### THE TASK
In the listing below, identify each line with the word "MDQMDERVARLKTAEDCEQFAKNALERNRPDLANEARKRAVELRAEACSASTQVEQECLAAVYAYEEVLTAKKHHRARASTTWQAINRHGLLHAVERAVNRGAELPHHPALLEMGLQDHAFEAVVVRHPELFSAQTVQRSRRRVDEWKRIPQSLRVKDGSSGGARTTMDDGIDRADDSRVERITR" and return those lines.
*** Opening of RECORDS FOR THIS EXERCISE ***
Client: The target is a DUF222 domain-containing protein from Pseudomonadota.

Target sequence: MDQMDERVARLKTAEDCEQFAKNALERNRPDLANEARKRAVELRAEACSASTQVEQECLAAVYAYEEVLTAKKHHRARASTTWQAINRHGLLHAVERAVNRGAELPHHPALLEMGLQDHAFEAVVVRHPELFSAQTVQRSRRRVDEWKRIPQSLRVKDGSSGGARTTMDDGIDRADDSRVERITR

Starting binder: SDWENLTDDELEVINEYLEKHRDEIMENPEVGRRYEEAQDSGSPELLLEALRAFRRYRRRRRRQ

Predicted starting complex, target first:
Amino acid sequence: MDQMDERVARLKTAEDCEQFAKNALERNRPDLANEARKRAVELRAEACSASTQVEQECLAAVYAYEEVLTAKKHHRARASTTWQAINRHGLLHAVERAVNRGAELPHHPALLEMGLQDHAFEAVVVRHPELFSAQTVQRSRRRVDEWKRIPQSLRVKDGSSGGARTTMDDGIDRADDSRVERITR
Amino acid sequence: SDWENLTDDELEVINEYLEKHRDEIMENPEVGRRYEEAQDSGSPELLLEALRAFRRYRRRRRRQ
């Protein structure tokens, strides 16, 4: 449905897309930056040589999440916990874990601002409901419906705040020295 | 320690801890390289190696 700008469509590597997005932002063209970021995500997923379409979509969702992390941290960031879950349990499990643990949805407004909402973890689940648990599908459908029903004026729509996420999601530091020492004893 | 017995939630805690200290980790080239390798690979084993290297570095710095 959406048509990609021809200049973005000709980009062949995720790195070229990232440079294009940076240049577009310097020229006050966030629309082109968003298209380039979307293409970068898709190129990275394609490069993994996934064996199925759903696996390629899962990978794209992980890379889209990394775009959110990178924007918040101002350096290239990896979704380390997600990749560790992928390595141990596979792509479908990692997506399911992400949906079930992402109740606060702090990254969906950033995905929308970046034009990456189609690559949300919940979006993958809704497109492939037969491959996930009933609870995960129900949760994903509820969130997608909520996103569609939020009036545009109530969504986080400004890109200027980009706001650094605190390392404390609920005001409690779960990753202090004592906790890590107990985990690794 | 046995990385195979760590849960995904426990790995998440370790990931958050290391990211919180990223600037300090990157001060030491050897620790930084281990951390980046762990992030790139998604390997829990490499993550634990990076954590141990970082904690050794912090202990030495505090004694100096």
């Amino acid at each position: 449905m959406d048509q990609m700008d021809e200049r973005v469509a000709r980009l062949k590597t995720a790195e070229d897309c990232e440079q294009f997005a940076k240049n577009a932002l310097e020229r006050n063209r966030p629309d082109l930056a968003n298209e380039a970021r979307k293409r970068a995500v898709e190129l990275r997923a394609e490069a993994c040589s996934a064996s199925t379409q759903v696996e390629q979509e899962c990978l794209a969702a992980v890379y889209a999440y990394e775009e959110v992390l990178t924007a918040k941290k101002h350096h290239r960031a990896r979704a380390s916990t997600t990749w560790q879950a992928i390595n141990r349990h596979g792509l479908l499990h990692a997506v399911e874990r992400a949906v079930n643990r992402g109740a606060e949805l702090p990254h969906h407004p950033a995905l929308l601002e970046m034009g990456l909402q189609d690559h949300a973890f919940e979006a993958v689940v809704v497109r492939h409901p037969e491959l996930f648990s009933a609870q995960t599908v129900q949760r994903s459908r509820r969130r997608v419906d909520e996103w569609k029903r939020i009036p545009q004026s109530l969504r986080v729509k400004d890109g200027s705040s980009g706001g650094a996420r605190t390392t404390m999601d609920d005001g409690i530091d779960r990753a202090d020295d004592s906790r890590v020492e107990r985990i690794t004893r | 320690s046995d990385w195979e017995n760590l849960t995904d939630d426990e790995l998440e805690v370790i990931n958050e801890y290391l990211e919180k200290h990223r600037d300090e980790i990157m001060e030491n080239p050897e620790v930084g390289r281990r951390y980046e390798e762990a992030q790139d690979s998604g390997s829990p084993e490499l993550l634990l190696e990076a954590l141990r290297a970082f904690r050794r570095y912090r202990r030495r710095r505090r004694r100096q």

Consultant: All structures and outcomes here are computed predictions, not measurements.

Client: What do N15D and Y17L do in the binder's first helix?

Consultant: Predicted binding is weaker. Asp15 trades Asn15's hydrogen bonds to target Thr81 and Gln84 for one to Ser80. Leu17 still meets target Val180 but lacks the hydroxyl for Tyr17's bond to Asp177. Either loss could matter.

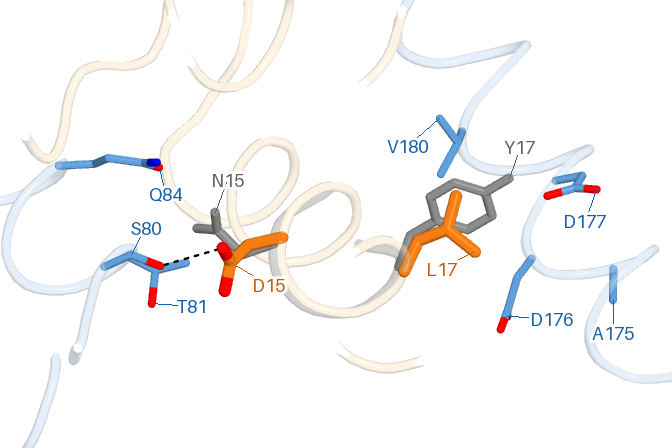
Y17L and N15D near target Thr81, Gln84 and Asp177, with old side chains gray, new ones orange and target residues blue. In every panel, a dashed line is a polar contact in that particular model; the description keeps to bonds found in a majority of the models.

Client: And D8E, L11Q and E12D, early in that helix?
*** Close of RECORDS FOR THIS EXERCISE ***
### RESPONSE AREA
Target sequence: MDQMDERVARLKTAEDCEQFAKNALERNRPDLANEARKRAVELRAEACSASTQVEQECLAAVYAYEEVLTAKKHHRARASTTWQAINRHGLLHAVERAVNRGAELPHHPALLEMGLQDHAFEAVVVRHPELFSAQTVQRSRRRVDEWKRIPQSLRVKDGSSGGARTTMDDGIDRADDSRVERITR
Amino acid sequence: MDQMDERVARLKTAEDCEQFAKNALERNRPDLANEARKRAVELRAEACSASTQVEQECLAAVYAYEEVLTAKKHHRARASTTWQAINRHGLLHAVERAVNRGAELPHHPALLEMGLQDHAFEAVVVRHPELFSAQTVQRSRRRVDEWKRIPQSLRVKDGSSGGARTTMDDGIDRADDSRVERITR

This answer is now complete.